(Collected data)
____________

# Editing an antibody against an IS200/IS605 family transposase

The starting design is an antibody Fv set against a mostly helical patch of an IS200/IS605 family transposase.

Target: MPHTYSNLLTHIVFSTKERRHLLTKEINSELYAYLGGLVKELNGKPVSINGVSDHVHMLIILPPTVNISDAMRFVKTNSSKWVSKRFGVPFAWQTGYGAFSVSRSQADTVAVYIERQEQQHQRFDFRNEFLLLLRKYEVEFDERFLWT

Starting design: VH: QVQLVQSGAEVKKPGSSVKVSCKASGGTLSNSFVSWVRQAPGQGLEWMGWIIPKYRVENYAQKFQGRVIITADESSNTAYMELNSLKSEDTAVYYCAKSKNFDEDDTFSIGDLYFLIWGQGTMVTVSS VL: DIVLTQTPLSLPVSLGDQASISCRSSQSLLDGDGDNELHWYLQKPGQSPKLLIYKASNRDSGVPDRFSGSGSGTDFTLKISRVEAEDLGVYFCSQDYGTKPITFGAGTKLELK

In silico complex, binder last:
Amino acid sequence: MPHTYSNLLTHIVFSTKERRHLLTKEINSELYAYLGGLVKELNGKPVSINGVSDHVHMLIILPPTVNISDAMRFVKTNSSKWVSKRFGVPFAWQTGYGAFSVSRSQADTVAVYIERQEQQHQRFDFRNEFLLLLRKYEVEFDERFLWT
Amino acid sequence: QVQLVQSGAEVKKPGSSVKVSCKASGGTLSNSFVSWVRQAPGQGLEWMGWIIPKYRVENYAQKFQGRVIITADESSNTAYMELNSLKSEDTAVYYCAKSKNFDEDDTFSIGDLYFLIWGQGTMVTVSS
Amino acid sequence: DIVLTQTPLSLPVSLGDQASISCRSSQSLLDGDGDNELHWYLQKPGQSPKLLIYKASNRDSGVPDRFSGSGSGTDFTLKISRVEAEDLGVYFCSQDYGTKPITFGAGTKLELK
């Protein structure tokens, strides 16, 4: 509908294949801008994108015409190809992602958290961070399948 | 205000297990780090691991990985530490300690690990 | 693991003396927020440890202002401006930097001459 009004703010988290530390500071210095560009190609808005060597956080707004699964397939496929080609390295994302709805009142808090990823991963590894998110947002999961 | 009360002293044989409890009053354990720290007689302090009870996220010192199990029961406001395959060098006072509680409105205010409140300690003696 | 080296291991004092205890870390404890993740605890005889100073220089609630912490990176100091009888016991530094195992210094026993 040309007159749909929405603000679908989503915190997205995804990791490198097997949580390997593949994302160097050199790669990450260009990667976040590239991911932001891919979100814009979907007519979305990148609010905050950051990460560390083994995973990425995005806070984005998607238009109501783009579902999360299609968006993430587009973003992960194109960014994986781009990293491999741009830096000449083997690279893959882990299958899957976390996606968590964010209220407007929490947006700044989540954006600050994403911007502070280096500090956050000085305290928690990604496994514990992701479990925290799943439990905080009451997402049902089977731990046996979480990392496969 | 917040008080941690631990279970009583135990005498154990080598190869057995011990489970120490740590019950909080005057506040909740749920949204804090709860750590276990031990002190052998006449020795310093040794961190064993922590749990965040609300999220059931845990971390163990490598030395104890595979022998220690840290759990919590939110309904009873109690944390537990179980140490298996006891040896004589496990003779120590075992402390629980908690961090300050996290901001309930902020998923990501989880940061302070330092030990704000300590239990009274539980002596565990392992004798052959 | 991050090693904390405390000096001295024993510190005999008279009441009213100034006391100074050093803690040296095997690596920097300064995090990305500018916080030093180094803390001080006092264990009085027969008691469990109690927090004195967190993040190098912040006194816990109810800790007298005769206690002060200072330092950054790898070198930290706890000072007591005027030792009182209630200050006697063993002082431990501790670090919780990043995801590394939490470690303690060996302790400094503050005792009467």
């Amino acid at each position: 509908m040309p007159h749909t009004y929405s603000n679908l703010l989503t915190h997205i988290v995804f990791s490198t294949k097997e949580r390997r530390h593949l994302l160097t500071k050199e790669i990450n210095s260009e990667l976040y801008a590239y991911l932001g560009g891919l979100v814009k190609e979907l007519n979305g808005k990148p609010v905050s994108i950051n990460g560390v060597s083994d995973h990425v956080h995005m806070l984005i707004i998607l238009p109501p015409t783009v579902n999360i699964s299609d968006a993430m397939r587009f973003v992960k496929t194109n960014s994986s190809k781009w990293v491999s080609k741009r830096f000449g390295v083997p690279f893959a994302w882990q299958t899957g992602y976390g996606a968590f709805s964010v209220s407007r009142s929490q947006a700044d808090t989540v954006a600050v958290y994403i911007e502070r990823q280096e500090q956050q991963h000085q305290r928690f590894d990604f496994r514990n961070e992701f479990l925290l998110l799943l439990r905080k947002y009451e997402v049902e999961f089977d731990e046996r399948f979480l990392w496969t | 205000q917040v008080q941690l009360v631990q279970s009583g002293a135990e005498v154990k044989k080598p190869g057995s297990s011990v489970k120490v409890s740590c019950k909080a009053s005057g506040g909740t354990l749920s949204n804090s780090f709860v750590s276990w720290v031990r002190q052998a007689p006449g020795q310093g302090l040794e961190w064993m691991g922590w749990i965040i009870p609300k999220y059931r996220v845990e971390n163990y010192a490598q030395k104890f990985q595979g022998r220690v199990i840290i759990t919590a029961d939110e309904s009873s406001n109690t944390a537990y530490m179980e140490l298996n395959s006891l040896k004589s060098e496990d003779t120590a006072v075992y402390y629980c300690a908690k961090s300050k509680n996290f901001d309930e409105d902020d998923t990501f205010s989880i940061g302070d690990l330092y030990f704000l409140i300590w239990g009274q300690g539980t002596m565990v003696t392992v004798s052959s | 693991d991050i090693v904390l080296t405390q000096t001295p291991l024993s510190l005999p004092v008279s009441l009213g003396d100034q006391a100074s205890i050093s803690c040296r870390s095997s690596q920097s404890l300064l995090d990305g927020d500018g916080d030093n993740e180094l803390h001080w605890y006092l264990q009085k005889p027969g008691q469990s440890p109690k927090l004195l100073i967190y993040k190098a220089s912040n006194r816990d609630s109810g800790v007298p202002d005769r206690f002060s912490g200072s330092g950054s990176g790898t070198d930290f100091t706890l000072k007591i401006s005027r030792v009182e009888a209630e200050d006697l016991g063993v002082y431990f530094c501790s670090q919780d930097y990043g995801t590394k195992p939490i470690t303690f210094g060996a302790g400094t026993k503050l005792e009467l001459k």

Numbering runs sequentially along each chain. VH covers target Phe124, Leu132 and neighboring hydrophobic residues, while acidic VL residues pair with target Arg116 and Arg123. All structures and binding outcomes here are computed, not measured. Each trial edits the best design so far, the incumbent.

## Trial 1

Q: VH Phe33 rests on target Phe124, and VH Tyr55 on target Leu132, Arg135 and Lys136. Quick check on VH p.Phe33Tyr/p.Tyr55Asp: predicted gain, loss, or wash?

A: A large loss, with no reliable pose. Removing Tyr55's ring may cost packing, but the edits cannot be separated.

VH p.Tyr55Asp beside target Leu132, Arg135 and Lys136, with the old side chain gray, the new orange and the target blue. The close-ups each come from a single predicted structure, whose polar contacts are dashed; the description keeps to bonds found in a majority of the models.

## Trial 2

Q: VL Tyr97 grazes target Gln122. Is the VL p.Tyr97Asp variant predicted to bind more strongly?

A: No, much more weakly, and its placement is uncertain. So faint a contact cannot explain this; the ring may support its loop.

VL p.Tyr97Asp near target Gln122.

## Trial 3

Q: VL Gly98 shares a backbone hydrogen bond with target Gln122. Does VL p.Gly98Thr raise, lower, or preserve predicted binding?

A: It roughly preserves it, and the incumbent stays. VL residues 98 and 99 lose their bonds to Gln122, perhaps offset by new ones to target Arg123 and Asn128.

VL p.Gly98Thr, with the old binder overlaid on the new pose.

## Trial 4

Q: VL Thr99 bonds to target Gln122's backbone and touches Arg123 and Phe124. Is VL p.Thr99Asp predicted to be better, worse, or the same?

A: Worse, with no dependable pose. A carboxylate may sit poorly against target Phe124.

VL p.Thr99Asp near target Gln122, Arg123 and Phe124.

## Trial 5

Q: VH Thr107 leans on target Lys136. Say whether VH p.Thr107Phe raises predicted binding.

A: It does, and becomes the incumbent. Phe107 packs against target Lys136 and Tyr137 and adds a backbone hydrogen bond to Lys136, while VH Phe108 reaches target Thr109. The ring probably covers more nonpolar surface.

____________

- [ACTIVITY]
Every line above from the line with "Q: VL Tyr97" to the line with "VL p.Tyr97Asp near target Gln122.", inclusive, must be returned exactly; no other line belongs in the reply.

- [ANSWER BOX]
Q: VL Tyr97 grazes target Gln122. Is the VL p.Tyr97Asp variant predicted to bind more strongly?

A: No, much more weakly, and its placement is uncertain. So faint a contact cannot explain this; the ring may support its loop.

VL p.Tyr97Asp near target Gln122.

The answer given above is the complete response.